‘Amlito’ e Ivonne patean al priismo de Tabasco

En su lucha por ganar los votos de sus correligionarios en Tabasco, la yucateca Ivonne Ortega y el campechano Alejandro Moreno Cárdenas, mejor conocido como ‘Amlito’ por la cercanía que se le atribuye con el presidente Andrés Manuel López Obrador, están incurriendo en el mismo error de rodearse de operadores francamente impresentables.

En últimos días, la exmandataria de la península comenzó a difundir una propaganda dirigida a sus compañeros de la tierra de AMLO, a quienes les pregunta si desean que “Erubiel” decida las candidaturas en las próximas elecciones.

Ivonne se refiere a Erubiel Alonso Que, expresidente estatal del PRI, quien es uno de los principales operadores de Alejandro Moreno, su contendiente interno.

Para desanimar a los partidarios de ‘Amlito’, la yucateca se hace eco de las denuncias en contra de Erubiel durante los comicios intermedios de 2015, cuando varios aspirantes a alcaldes y diputados lo denunciaron en la radio por haberles pedido cantidades millonarias para hacerlos “candidatos”.

El problema no es que Ivonne Ortega le pegue ese ‘golpe bajo’ al gobernador con licencia de Campeche (si bien de manera oficial Erubiel no participa en la campaña de ‘Amlito’, a este reportero le consta que el exdiputado local ha sido enlace del campechano con actores tabasqueños, incluidos líderes de opinión); la paradoja es que también la candidata incurre en lo mismo.

Vea usted: Ivonne tiene como uno de sus coordinadores de campaña a Francisco Herrera León, también expresidente del PRI como Erubiel, e igualmente con un profundo desprestigio entre el priísmo.

Herrera León asumió la presidencia del Revolucionario Institucional el 10 de marzo de 2012, por lo que le tocó encabezar a su partido durante la pérdida de la gubernatura en las elecciones de octubre de ese año, que ganó el perredista Arturo Núñez Jiménez.

Pese a la mala dirección, el exalcalde de Centla no presentó su renuncia, como se esperaba, y quiso perpetuarse con el apoyo de su grupo político.

El 13 de julio de 2013, a un año y cuatro meses de conducir en forma desastrosa al tricolor, Herrera fue destituido por el CEN del PRI, que se vio en la necesidad de correrlo porque se negaba a entregar el edificio de la avenida 16 de Septiembre.

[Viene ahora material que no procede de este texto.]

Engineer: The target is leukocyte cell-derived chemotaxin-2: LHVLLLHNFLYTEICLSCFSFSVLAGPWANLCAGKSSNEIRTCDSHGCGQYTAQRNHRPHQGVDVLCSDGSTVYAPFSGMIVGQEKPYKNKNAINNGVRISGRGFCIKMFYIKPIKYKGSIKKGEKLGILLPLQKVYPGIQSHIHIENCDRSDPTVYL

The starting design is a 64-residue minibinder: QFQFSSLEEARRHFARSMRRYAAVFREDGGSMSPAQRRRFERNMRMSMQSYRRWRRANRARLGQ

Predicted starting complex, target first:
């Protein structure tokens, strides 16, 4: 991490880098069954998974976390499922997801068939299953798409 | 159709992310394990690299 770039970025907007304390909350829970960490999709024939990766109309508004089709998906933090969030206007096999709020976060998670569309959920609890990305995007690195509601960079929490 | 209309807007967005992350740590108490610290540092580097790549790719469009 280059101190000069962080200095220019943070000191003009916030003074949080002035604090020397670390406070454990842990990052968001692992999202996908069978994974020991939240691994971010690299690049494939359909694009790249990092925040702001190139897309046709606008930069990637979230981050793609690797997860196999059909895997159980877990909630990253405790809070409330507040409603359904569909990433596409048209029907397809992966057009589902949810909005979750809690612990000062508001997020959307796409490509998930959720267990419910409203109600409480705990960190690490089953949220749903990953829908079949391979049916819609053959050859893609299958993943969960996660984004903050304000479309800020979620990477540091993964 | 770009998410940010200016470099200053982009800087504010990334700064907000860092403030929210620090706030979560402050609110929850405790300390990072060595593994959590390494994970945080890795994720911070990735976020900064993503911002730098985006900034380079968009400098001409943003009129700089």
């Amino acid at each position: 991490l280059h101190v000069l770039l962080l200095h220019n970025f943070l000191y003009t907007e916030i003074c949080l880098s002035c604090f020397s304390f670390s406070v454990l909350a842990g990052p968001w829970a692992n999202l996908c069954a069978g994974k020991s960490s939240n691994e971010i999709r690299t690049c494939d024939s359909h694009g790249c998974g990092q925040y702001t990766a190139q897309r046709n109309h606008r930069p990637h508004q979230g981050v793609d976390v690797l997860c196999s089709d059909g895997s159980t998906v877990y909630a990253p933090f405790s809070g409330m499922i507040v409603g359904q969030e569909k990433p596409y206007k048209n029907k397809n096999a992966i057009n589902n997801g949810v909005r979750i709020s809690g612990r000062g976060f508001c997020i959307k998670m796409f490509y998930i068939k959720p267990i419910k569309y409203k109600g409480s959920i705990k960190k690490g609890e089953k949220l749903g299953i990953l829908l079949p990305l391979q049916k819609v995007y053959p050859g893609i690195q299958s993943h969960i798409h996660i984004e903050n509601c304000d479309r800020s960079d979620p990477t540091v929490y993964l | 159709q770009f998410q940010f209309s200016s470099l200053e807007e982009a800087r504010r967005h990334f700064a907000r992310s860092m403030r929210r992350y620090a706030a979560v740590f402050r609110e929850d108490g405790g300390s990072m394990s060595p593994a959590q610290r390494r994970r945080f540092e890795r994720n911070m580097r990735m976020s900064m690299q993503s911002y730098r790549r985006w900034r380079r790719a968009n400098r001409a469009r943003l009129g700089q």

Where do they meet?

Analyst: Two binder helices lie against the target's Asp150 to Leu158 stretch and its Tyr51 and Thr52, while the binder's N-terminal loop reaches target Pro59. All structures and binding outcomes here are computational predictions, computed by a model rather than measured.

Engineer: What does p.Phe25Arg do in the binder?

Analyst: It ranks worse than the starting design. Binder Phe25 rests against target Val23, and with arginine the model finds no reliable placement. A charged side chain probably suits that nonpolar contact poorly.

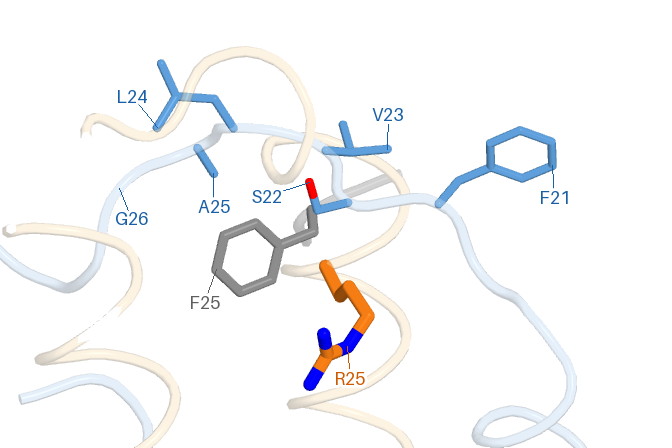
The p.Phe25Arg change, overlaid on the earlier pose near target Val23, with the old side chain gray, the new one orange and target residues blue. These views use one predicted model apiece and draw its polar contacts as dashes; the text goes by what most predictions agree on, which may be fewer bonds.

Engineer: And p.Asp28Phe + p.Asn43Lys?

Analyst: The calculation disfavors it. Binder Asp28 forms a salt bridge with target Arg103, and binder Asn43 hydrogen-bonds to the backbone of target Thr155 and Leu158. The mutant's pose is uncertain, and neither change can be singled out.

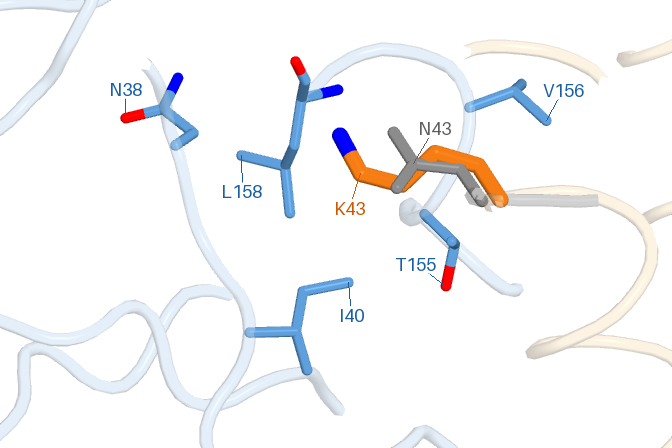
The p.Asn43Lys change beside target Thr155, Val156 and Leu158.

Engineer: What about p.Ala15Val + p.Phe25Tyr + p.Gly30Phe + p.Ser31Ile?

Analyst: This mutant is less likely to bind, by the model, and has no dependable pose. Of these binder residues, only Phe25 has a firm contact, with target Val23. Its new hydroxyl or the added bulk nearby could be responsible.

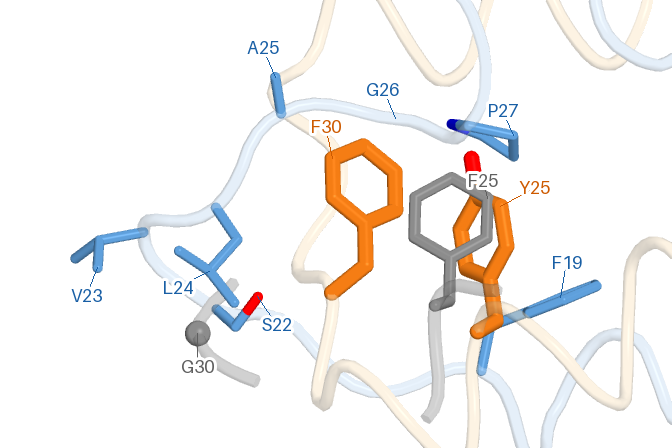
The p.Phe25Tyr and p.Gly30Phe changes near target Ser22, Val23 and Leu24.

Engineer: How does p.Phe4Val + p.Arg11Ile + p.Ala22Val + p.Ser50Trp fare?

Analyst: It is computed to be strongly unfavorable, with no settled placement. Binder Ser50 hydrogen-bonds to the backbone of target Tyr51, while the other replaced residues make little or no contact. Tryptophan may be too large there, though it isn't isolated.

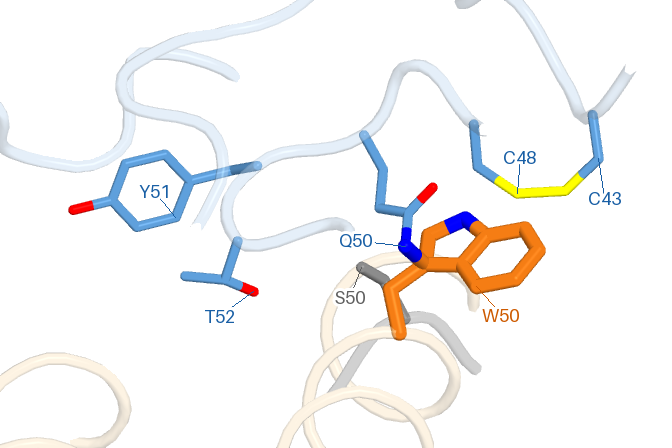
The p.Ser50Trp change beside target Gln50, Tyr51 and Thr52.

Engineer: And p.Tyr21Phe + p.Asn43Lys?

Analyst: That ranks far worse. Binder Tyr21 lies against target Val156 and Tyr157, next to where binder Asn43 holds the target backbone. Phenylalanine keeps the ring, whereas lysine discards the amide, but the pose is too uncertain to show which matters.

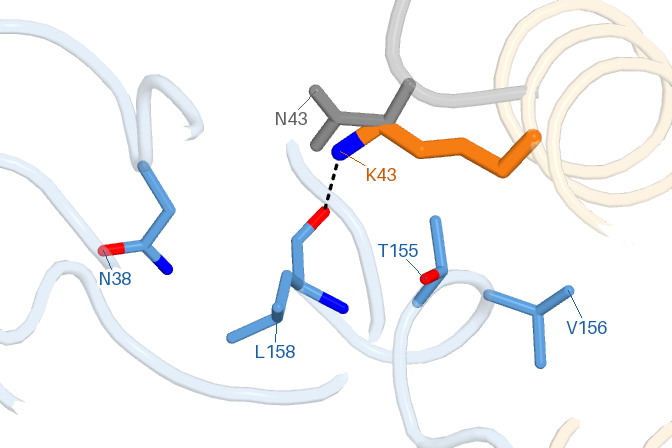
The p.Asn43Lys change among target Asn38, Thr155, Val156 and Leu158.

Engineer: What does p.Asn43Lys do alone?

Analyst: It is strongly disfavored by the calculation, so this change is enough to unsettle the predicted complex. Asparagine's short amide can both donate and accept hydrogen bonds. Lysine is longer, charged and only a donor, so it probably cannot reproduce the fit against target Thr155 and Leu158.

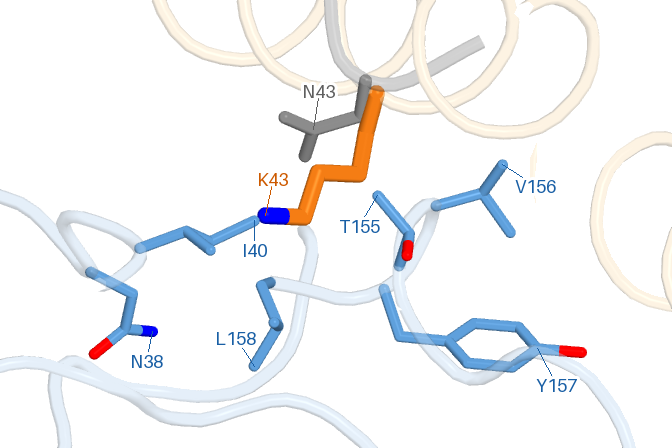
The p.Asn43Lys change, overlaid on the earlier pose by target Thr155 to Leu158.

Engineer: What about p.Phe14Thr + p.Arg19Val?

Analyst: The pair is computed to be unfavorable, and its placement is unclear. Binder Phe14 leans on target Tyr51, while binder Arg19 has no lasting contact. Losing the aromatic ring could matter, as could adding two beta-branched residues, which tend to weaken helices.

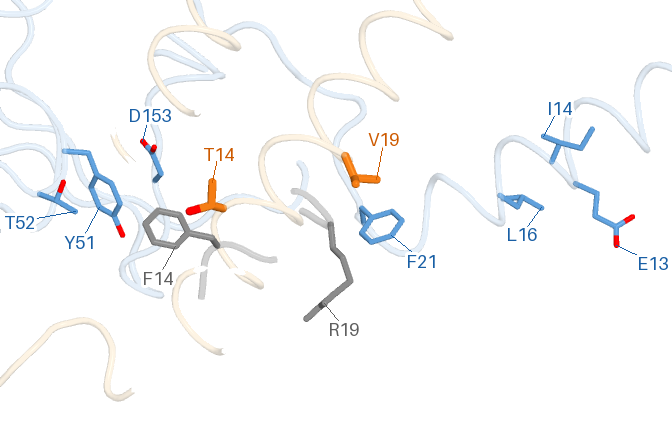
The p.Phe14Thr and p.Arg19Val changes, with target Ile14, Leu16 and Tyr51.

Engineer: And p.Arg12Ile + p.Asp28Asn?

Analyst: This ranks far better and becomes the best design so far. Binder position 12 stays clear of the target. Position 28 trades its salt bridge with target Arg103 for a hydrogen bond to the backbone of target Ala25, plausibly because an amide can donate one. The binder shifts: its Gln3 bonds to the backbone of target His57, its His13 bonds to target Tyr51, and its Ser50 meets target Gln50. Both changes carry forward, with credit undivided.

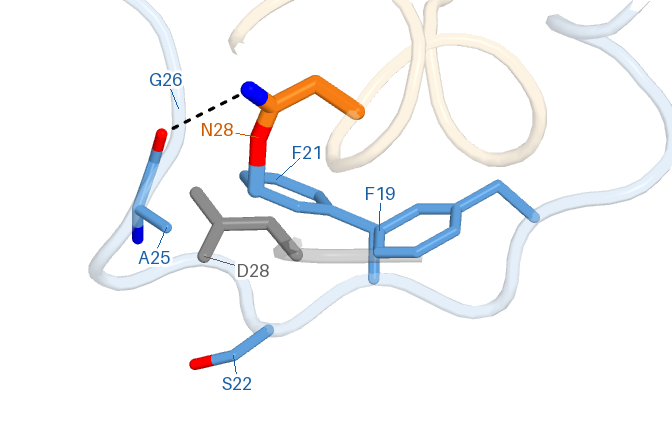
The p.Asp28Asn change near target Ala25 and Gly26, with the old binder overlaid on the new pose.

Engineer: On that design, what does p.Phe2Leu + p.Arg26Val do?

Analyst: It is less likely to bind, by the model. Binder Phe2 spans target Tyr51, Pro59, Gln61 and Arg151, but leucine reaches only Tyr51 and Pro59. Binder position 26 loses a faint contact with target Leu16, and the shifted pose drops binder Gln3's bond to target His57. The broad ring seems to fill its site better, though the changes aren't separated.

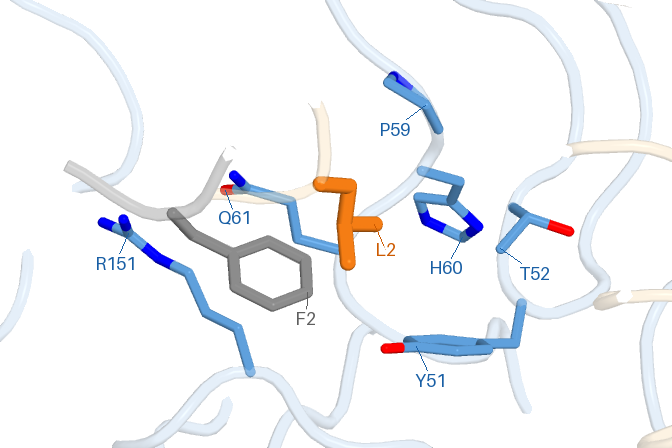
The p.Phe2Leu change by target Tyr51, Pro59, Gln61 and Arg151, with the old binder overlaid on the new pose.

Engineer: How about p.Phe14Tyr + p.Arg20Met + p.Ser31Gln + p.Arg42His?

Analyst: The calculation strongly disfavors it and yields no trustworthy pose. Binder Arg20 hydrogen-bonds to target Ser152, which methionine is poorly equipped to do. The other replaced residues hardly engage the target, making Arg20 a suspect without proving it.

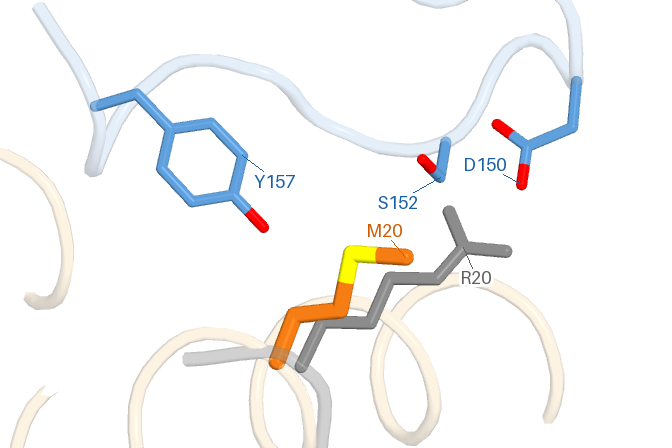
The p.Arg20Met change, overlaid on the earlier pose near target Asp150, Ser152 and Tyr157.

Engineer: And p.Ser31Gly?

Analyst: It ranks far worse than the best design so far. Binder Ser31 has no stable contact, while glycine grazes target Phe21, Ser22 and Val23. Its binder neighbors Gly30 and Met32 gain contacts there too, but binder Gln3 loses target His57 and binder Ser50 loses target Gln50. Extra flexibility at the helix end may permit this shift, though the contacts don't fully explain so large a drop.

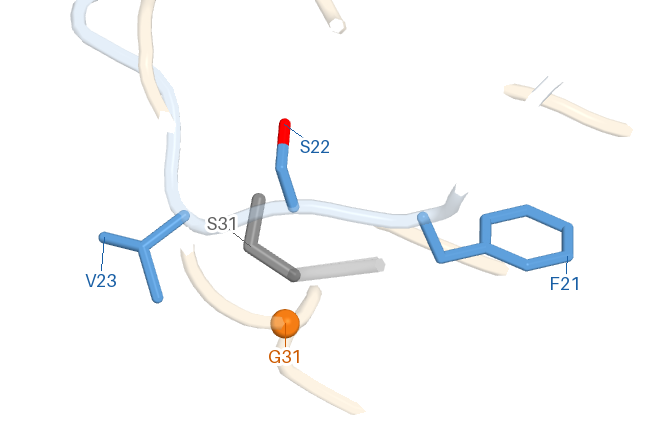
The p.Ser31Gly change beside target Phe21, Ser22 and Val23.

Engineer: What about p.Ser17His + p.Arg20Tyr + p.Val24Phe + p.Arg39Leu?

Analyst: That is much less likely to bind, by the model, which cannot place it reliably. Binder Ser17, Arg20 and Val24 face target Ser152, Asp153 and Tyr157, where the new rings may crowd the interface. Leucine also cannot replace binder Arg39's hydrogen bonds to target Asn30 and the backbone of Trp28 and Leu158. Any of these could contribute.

La cúpula nacional del Revolucionario Institucional informó en esa fecha que en lugar del exsenador nombró “de manera provisional” al chiapaneco José Antonio Aguilar Bodegas como dirigente en Tabasco.

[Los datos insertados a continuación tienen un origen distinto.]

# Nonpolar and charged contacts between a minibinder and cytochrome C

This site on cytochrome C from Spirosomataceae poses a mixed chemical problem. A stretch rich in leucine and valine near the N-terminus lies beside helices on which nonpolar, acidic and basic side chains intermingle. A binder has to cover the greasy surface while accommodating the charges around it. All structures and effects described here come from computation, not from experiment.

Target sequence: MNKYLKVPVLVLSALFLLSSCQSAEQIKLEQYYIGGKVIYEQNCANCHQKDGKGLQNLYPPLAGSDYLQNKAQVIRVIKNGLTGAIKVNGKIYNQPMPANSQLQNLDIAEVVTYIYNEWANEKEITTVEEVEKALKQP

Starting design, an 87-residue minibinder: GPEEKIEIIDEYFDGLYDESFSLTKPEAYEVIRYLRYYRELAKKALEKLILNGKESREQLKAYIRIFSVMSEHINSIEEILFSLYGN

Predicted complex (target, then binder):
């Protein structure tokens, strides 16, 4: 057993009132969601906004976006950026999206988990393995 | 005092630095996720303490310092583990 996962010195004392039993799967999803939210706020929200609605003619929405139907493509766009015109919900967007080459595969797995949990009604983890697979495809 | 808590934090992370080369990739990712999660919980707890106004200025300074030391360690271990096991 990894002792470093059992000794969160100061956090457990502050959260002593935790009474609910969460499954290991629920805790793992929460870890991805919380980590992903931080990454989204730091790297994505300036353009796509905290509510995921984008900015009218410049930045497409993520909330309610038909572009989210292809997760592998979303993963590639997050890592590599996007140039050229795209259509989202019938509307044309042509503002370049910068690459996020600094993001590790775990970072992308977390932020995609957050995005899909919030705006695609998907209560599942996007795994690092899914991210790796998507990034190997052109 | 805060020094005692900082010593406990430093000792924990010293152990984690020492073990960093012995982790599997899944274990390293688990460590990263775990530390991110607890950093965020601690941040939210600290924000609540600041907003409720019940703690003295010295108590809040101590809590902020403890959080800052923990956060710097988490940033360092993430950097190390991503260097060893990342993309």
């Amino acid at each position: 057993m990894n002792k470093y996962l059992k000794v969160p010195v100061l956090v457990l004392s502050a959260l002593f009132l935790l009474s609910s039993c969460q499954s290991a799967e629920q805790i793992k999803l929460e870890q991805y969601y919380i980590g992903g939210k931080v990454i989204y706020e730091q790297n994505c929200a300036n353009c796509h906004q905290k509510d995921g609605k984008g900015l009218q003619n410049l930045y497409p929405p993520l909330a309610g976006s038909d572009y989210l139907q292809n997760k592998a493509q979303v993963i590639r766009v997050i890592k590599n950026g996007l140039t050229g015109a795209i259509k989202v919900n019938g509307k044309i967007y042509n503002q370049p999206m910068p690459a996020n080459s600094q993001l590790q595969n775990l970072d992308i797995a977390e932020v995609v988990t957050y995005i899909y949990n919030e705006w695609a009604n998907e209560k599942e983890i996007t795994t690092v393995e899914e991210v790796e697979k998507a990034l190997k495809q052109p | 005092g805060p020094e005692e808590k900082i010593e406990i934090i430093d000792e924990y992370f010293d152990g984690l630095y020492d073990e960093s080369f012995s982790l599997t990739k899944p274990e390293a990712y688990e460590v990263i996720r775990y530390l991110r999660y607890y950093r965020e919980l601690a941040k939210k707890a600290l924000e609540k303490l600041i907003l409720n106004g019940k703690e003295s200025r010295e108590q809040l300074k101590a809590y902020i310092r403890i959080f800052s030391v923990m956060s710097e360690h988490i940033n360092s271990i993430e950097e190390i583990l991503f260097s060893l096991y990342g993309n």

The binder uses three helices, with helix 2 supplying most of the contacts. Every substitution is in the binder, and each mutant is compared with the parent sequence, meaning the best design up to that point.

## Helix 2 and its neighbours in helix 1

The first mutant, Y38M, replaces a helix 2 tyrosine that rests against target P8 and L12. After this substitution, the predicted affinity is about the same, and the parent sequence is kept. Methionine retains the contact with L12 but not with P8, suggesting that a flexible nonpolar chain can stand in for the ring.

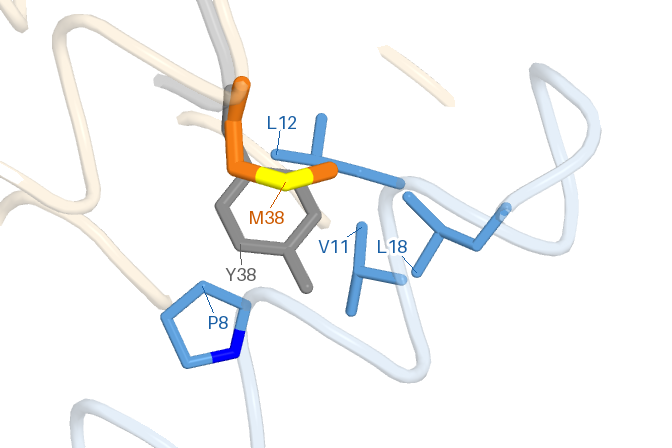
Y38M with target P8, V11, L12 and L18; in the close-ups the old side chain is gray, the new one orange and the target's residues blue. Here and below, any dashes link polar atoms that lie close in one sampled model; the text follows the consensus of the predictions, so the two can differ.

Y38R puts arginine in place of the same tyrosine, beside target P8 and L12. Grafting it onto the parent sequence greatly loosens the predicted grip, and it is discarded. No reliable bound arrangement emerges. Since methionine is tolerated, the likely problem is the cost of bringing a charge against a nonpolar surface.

El centleco pudo ser echado porque se le venció el término estatutario para continuar como presidente, y se le negó participar en el proceso interno para reelegirse.

No parece existir diferencias entre la trayectoria de Erubiel, que apoya a Alejandro Moreno, y la de Herrera León, que respalda a Ivonne: mientras al operador del campechano se le ha probado que terminó su gestión al frente del tricolor como un próspero empresario del ramo llantero, a Herrera se le ha señalado de ser propietario de una flotilla de taxis del aeropuerto de Villahermosa tras su incursión por la política.

Con ese tipo de priístas, son malas las señales que están mandando a Tabasco tanto Moreno como Ortega.

Sobre todo en el caso de la yucateca, cuya reputación no se encuentra manchada como la de ‘Amlito’, a quien ayer un importante diario de circulación le publicó a ocho columnas que mandó a construir una mansión de 45 millones de pesos sin que haya declarado ingresos fiscales para destinar esa suma a su lujosa casa.

La simpatía del priísmo de la tierra del presidente hacia la yucateca podía esfumarse con operadores con el nivel de desacreditación que tiene Herrera León.